[REQUIRED ACTION]: Reproduce from the records below, with no pictures, exactly the lines between the one containing "3. Next came" and the one containing "L to E at position 42, with", inclusive.

[MATERIAL SUPPLIED]:

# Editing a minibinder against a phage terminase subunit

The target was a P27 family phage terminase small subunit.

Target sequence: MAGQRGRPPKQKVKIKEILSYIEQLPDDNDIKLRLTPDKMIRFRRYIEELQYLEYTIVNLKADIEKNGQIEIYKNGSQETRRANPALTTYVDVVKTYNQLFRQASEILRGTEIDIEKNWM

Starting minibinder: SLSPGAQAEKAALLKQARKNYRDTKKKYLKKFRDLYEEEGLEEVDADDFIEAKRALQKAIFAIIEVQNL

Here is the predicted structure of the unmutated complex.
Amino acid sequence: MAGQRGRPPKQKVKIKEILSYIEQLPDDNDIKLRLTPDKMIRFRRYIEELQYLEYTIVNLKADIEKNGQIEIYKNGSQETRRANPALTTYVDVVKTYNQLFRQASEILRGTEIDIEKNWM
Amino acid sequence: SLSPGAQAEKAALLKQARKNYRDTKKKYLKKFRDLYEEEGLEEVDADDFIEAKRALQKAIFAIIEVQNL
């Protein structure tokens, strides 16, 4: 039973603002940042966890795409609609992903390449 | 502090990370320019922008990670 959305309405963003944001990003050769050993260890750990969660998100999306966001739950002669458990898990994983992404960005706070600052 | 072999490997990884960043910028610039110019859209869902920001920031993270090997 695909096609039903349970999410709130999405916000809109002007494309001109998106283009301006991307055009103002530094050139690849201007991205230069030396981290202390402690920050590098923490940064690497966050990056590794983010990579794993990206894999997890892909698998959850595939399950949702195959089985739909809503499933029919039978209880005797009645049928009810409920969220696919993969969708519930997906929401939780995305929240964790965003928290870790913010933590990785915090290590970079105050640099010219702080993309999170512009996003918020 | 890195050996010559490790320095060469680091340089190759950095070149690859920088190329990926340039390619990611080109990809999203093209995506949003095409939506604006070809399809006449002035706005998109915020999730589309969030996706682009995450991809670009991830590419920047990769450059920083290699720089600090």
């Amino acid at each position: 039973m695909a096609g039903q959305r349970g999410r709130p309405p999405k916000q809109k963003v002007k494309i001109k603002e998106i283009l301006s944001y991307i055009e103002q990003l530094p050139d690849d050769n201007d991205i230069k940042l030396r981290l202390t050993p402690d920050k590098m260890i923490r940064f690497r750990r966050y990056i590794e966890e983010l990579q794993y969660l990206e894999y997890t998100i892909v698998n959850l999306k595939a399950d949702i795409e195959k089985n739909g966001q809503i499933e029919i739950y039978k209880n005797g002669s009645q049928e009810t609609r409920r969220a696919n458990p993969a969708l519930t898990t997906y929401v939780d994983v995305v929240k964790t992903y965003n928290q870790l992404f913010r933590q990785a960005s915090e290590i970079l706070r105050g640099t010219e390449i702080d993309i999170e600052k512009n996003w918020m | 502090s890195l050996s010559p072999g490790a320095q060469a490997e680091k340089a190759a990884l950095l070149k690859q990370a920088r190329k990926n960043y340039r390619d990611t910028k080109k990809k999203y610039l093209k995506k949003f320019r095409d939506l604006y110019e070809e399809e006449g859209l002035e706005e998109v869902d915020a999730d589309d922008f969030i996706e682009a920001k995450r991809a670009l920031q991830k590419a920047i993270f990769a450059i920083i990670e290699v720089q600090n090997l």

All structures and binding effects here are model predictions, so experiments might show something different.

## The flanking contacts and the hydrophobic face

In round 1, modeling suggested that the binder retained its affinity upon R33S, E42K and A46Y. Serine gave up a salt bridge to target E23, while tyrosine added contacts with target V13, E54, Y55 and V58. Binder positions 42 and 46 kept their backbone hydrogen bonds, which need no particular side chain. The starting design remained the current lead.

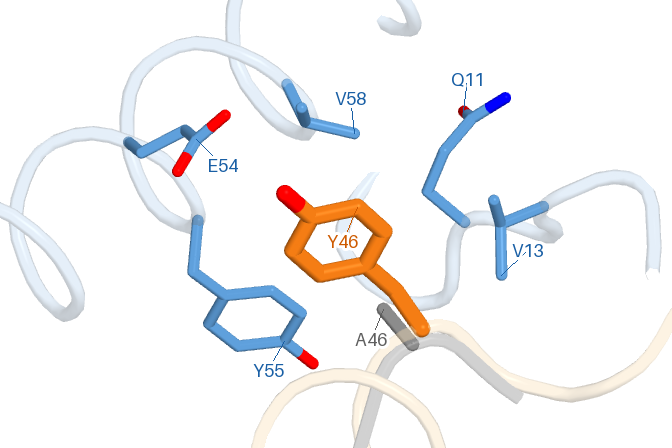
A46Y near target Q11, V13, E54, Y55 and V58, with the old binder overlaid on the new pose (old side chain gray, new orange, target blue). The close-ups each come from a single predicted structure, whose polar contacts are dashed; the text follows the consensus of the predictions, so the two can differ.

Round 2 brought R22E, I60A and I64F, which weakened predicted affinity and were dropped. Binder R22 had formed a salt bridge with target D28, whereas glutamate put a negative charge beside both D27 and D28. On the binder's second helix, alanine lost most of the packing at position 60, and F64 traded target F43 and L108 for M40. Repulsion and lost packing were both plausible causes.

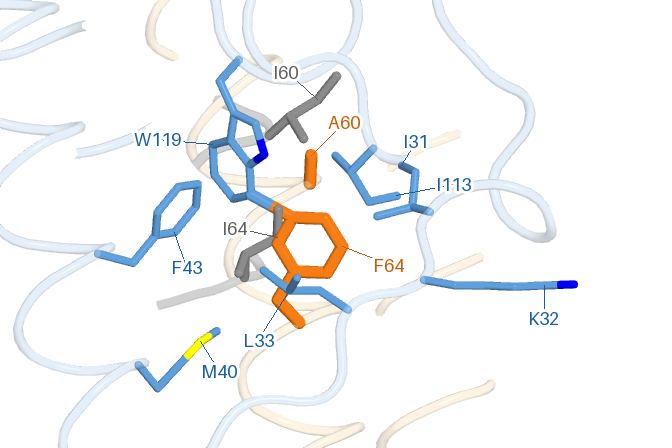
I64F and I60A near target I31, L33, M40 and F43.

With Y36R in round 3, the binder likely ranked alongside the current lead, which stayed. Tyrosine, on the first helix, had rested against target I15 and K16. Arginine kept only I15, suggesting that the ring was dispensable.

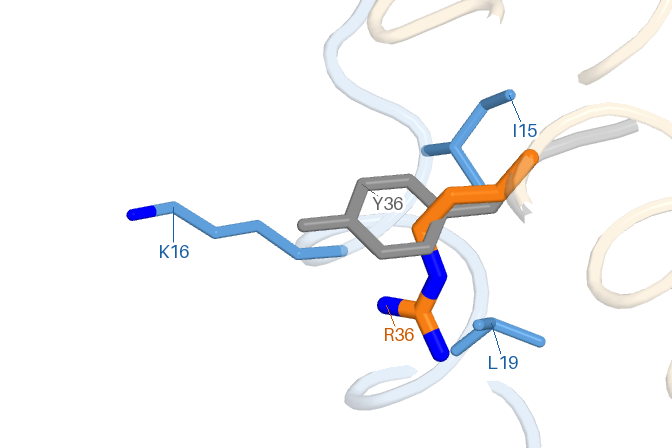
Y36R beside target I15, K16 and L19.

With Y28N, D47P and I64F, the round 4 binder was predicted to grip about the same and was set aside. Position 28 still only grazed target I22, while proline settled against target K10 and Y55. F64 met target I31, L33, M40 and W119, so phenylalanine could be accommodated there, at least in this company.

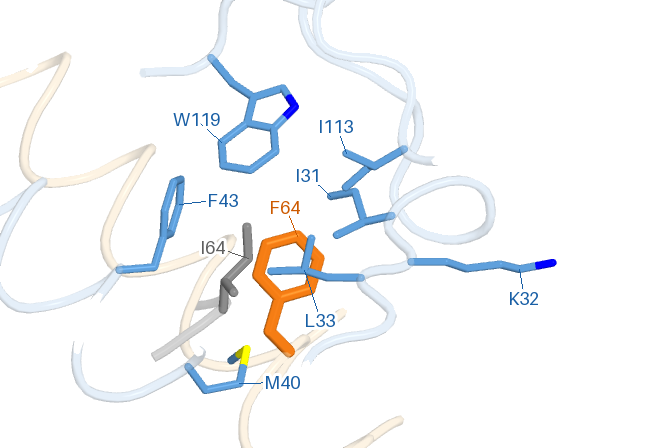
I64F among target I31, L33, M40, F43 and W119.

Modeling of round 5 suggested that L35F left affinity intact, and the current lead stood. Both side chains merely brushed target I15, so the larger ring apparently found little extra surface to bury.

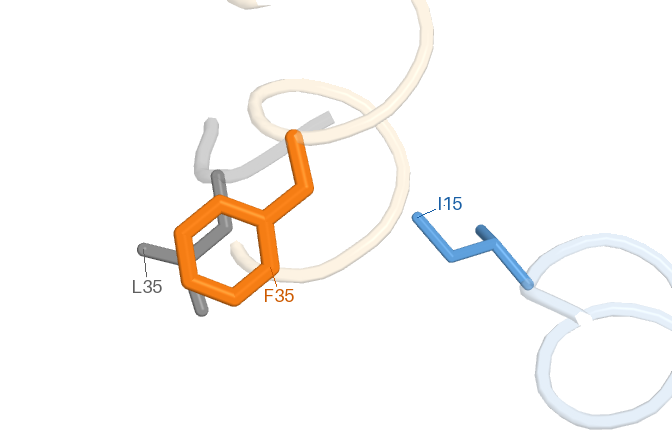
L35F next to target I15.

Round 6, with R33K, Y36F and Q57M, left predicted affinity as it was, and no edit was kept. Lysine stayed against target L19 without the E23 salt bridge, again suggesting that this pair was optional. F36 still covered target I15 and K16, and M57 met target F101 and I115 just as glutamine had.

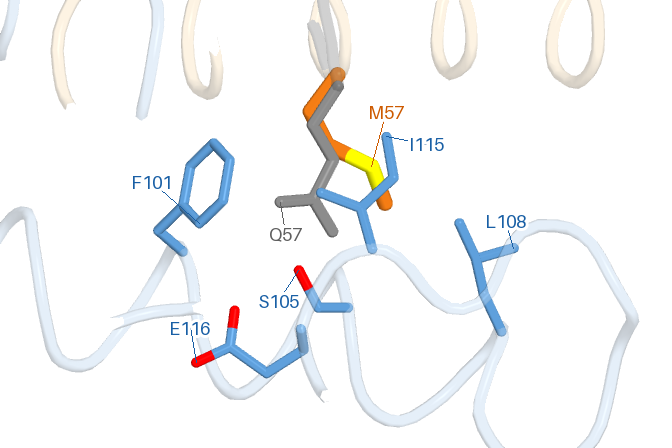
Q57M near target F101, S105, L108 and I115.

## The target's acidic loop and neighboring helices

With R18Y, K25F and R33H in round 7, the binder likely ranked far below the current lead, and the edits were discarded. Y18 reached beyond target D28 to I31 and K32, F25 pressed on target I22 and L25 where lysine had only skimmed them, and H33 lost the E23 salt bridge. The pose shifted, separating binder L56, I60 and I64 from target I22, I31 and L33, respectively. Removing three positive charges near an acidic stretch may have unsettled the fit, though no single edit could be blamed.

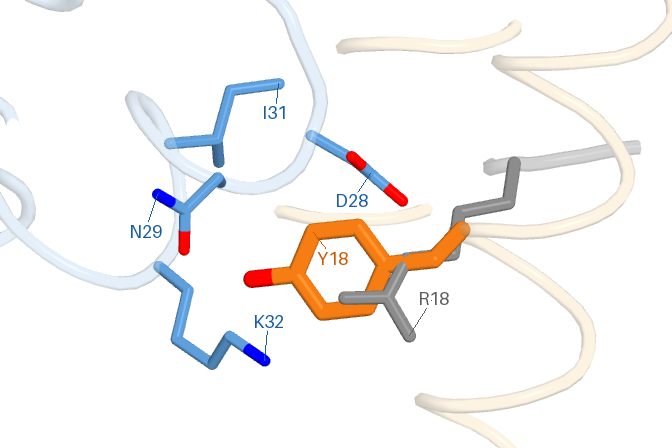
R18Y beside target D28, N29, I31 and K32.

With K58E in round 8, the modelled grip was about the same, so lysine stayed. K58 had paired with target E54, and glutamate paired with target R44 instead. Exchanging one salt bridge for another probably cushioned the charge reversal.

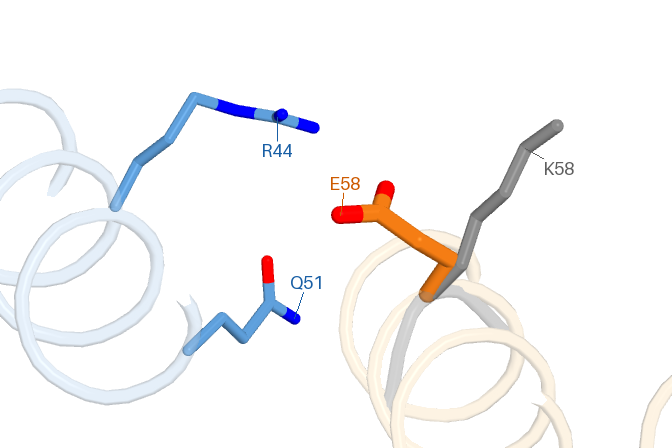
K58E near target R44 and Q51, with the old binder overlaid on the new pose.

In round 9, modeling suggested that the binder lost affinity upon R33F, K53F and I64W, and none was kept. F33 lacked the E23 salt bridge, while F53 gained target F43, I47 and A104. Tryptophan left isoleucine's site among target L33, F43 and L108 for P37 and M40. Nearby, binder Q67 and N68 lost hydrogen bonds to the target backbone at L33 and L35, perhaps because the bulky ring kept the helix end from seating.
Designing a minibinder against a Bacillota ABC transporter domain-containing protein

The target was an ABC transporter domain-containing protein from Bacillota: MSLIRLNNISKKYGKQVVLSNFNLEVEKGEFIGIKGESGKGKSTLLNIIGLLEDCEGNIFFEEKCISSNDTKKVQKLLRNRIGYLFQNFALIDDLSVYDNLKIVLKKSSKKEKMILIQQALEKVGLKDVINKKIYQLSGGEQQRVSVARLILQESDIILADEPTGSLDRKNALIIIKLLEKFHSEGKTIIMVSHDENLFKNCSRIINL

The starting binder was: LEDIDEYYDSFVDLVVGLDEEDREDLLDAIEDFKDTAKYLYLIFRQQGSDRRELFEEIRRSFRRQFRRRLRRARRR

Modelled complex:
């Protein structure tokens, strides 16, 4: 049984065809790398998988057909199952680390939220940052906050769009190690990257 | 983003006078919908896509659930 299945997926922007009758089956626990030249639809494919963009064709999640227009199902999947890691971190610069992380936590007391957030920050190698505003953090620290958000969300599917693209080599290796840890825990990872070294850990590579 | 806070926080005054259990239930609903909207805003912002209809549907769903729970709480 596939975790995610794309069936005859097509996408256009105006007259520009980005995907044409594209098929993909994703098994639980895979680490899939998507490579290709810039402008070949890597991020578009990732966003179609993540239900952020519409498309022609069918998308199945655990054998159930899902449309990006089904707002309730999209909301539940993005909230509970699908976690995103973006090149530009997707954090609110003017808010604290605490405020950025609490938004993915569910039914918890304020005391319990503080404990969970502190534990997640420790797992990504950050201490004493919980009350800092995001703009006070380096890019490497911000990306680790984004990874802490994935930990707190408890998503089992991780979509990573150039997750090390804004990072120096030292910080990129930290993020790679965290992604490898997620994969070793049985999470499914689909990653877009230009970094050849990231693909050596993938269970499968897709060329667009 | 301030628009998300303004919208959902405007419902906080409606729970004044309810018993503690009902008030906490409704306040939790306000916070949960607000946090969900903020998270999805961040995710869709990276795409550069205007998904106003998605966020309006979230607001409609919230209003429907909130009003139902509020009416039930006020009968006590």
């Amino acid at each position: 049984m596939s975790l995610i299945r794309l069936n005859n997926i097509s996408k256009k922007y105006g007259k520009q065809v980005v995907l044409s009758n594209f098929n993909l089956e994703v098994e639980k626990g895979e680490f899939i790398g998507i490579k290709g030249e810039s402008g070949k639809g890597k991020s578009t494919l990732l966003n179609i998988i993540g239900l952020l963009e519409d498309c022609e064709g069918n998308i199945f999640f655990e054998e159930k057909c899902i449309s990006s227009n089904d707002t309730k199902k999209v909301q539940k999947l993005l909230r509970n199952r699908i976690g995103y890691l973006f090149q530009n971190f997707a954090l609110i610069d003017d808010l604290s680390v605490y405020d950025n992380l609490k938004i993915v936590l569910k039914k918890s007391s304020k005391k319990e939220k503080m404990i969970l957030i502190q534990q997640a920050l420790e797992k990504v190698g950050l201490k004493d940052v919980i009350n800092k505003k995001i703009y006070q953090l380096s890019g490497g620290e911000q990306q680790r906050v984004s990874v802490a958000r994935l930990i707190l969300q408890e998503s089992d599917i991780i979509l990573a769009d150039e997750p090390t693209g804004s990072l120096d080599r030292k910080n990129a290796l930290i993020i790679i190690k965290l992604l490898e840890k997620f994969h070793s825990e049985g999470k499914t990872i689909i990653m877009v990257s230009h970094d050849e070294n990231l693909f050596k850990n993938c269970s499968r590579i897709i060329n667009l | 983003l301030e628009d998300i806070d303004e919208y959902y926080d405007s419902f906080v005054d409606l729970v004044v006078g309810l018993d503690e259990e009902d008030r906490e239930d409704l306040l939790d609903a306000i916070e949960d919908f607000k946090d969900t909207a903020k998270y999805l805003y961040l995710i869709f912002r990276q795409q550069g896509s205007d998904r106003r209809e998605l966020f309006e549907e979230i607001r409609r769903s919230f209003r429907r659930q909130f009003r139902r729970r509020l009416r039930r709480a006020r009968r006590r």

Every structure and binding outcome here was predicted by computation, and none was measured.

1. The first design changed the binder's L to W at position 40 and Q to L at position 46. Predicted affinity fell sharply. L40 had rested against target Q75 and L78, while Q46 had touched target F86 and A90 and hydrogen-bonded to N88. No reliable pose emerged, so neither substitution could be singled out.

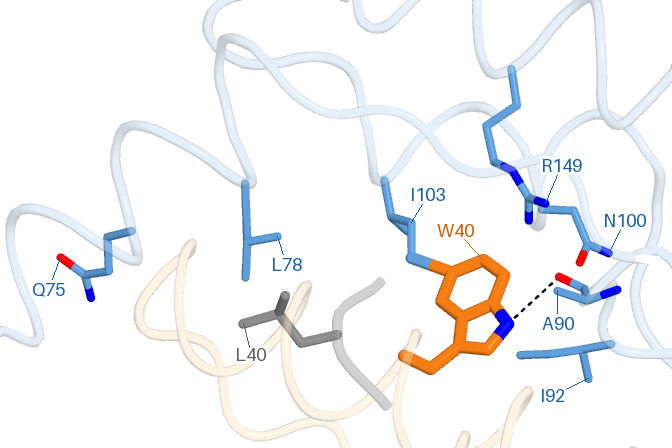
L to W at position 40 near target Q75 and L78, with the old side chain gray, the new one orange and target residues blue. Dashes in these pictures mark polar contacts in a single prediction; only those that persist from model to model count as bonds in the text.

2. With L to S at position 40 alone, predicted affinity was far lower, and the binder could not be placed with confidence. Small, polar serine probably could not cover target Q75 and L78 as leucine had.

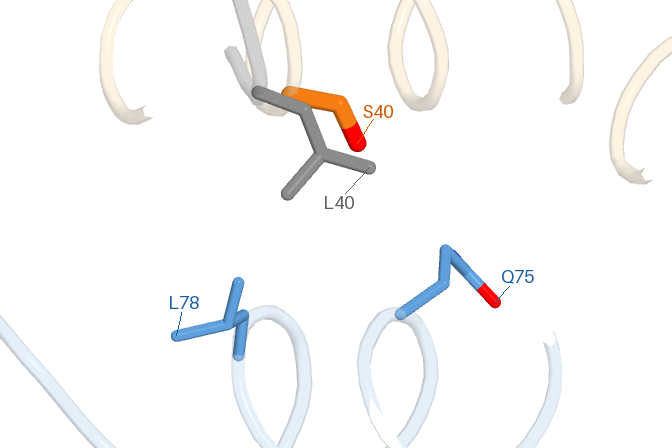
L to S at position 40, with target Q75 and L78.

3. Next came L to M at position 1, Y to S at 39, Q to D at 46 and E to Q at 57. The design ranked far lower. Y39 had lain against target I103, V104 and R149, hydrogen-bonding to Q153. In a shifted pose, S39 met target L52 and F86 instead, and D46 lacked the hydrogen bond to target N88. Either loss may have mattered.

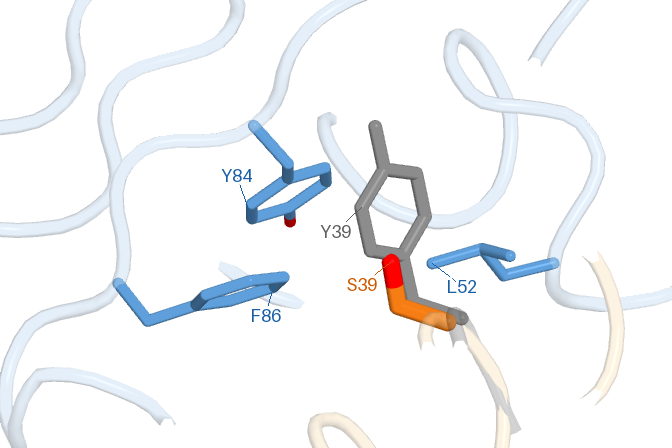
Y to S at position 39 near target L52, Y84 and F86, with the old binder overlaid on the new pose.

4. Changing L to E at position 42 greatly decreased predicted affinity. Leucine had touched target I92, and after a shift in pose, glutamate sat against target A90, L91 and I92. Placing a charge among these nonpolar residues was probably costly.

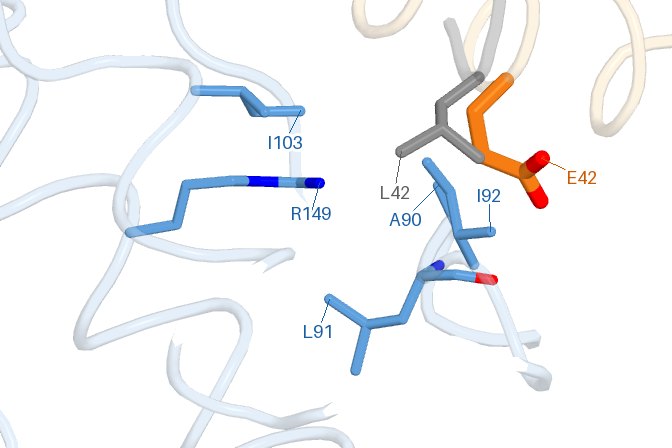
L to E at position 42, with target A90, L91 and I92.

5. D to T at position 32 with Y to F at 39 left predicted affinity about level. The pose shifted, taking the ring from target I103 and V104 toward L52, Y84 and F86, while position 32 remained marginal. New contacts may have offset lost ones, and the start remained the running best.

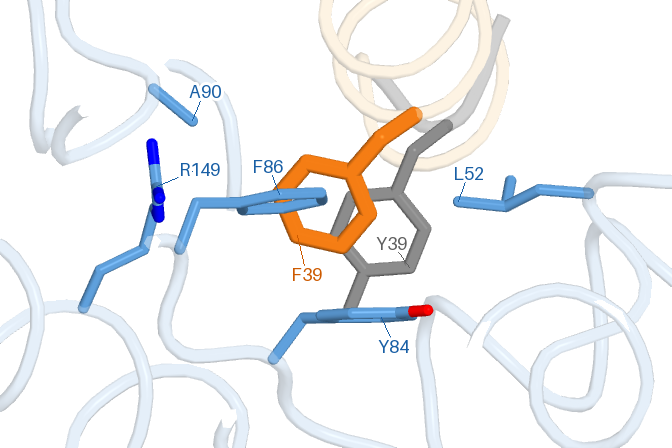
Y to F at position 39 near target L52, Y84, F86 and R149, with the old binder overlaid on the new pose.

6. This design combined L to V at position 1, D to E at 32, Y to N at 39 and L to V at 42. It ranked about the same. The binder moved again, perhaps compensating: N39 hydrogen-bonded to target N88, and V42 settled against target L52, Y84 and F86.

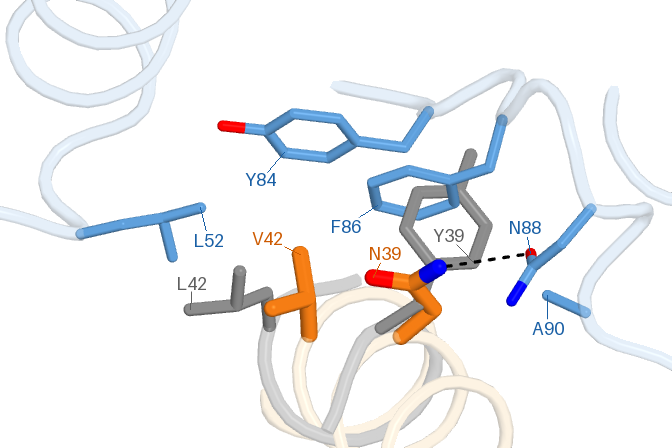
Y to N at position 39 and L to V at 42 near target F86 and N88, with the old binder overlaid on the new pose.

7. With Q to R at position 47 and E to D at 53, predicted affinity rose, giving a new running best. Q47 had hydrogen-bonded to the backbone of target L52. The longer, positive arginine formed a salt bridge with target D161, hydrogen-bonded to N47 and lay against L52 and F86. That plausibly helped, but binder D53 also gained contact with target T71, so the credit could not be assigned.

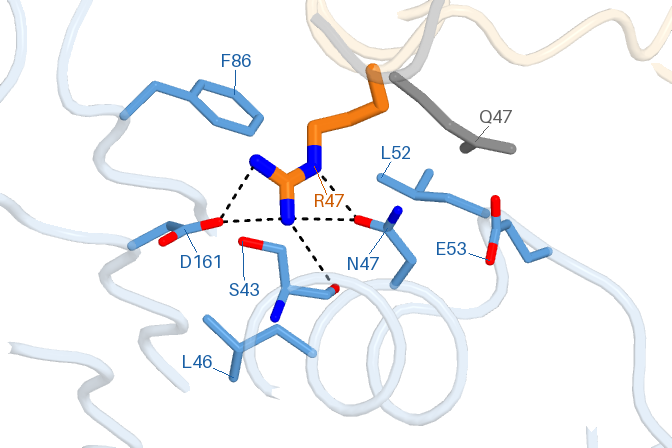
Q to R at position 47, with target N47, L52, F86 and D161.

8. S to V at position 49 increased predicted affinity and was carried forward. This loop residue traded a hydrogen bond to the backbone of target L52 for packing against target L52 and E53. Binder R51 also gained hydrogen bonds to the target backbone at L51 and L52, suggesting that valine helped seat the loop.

[ANSWER FOR THE TASK]:
3. Next came L to M at position 1, Y to S at 39, Q to D at 46 and E to Q at 57. The design ranked far lower. Y39 had lain against target I103, V104 and R149, hydrogen-bonding to Q153. In a shifted pose, S39 met target L52 and F86 instead, and D46 lacked the hydrogen bond to target N88. Either loss may have mattered.

Y to S at position 39 near target L52, Y84 and F86, with the old binder overlaid on the new pose.

4. Changing L to E at position 42 greatly decreased predicted affinity. Leucine had touched target I92, and after a shift in pose, glutamate sat against target A90, L91 and I92. Placing a charge among these nonpolar residues was probably costly.

L to E at position 42, with target A90, L91 and I92.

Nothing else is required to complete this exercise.